Nous ne viendrons jamais à bout des préjugés et nous n’atteindrons jamais l’égalité des sexes, si nous continuons à faire comme si des articles comme le vôtre sont normaux. Croyez un peu en l’autodétermination des femmes et en l’empowerment des travailleuses du sexe; elles connaissent l’industrie, vous non.

En toute bonne foi, vous serez toujours la bienvenue à discuter avec nous au Projet L.U.N.E.

Au plaisir,

Gabrielle, alliée

À la suite, voici un témoignage de l’une de mes collègues:


C’est dommage à dire, mais je n’ai pas été surprise par cet article, j’ai été fâchée par contre. Encore une fois, on nous infantilise et on nous victimise. C’est quand même drôle que les gens qui nous envoient le plus de violence et de mépris ne sont pas nos clients, mais plutôt les gens qui ne connaissent rien de notre métier et qui prétendent vouloir nous « sauver ».
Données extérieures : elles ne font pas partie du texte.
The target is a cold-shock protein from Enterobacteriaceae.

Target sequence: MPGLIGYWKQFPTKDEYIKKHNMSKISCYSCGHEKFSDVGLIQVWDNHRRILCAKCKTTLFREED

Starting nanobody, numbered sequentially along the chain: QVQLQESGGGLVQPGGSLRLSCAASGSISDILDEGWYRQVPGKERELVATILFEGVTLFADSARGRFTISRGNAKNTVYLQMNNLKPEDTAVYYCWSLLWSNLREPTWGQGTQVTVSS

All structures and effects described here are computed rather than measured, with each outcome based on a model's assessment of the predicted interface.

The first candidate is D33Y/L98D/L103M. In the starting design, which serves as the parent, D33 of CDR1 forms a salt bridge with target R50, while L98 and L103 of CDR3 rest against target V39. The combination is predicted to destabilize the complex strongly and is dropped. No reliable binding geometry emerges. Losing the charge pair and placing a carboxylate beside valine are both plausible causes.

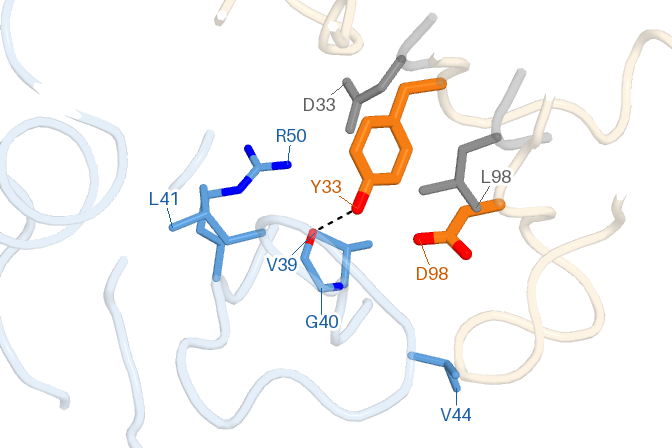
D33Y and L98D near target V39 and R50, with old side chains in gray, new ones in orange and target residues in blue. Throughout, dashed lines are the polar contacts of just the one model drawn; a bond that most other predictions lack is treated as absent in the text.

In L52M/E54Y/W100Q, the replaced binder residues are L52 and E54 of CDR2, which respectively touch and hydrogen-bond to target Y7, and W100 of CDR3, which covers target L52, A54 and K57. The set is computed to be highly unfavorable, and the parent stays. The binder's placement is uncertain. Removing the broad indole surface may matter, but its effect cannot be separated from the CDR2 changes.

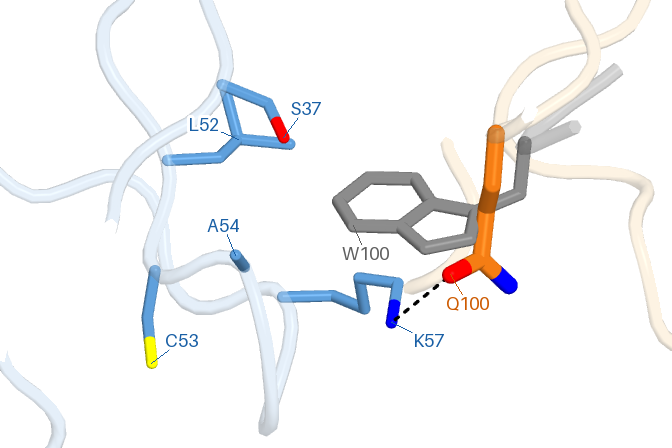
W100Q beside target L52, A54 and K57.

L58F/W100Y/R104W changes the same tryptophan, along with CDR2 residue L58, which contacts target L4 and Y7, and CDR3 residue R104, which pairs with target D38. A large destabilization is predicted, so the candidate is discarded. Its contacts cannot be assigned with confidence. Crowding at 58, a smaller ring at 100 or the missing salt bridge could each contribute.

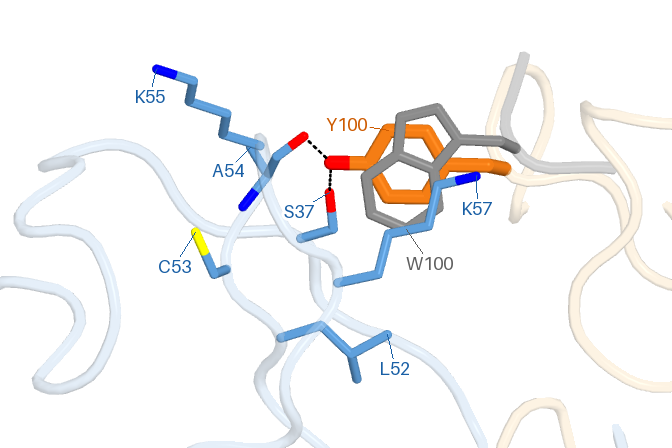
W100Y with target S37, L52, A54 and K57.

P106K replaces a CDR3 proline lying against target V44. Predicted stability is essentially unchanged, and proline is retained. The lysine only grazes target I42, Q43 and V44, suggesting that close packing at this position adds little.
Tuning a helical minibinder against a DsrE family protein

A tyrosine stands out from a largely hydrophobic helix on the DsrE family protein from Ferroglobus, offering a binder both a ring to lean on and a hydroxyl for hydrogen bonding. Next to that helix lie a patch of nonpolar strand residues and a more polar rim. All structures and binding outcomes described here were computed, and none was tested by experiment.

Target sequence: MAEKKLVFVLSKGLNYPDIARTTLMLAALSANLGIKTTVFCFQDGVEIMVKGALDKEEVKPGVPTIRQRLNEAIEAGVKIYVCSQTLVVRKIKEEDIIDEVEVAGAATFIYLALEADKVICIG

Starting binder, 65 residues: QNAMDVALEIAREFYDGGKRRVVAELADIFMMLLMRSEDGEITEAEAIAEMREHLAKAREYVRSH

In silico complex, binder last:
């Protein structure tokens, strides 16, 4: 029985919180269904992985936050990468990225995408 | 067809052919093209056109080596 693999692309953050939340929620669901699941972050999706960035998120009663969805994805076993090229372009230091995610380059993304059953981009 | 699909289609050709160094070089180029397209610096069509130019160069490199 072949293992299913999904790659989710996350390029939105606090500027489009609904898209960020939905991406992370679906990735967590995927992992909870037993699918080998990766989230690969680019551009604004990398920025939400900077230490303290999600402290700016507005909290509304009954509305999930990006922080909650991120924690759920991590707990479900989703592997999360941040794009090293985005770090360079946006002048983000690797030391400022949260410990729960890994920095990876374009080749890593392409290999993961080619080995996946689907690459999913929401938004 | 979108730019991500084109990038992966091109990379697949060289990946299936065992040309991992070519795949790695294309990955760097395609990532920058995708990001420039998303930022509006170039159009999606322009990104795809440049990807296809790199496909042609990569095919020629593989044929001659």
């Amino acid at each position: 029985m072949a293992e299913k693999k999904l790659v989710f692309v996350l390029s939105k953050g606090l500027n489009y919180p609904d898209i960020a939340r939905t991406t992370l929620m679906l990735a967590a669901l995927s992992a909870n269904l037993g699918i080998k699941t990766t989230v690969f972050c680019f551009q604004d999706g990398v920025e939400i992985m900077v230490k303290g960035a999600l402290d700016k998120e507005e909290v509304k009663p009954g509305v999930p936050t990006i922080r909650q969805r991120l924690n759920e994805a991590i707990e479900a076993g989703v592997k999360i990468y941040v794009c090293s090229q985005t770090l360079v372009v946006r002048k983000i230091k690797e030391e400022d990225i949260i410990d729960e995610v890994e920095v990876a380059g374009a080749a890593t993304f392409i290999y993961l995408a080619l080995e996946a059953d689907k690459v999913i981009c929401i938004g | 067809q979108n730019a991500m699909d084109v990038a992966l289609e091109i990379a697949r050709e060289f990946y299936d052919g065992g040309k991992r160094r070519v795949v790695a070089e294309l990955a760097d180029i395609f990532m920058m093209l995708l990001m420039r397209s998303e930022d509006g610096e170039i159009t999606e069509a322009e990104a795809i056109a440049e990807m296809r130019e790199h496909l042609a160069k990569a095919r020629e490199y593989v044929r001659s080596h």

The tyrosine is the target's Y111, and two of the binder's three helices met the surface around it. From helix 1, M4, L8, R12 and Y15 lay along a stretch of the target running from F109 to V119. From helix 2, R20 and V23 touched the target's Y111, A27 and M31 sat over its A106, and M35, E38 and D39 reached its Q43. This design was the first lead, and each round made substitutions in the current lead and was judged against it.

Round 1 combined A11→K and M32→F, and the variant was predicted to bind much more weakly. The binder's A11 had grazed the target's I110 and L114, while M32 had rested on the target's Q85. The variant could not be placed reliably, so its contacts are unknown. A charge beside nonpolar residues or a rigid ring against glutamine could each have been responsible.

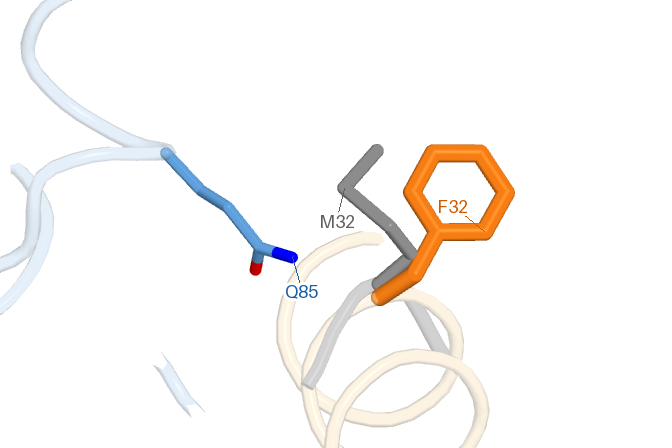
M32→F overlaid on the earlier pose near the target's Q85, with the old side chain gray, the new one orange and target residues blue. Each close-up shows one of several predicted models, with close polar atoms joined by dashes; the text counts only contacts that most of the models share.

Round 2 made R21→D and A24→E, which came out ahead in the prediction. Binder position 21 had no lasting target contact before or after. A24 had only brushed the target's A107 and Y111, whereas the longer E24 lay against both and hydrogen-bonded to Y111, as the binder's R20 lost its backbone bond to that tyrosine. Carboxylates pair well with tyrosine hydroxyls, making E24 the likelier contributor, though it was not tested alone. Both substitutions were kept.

Ça fait depuis 2018 que je suis dans le domaine, j’ai fait mes recherches avant de commencer, alors sachez que c’était un choix hyper éclairé et informé. Pour ma part, je n’ai jamais connu d’exploitation ni de violence. Je suis toujours en contrôle de ce que j’offre comme service, je choisis même mes clients! Je suis consentante avec eux, c’est un échange dans lequel j’exige le respect et la douceur. Tout se fait avec mes termes et la majorité des clients sont respectueux et veulent seulement un service pour combler leurs besoins, que ça soit affectif, intime ou sexuel. Malgré ce que vous pensez, c’est un travail. Nous avons des sites professionnels, des annonces et des dépenses comme toute autre «business». J’ai choisi mes tarifs et je mets mes limites, alors dites-moi, c’est qui au juste qui « m’exploite »?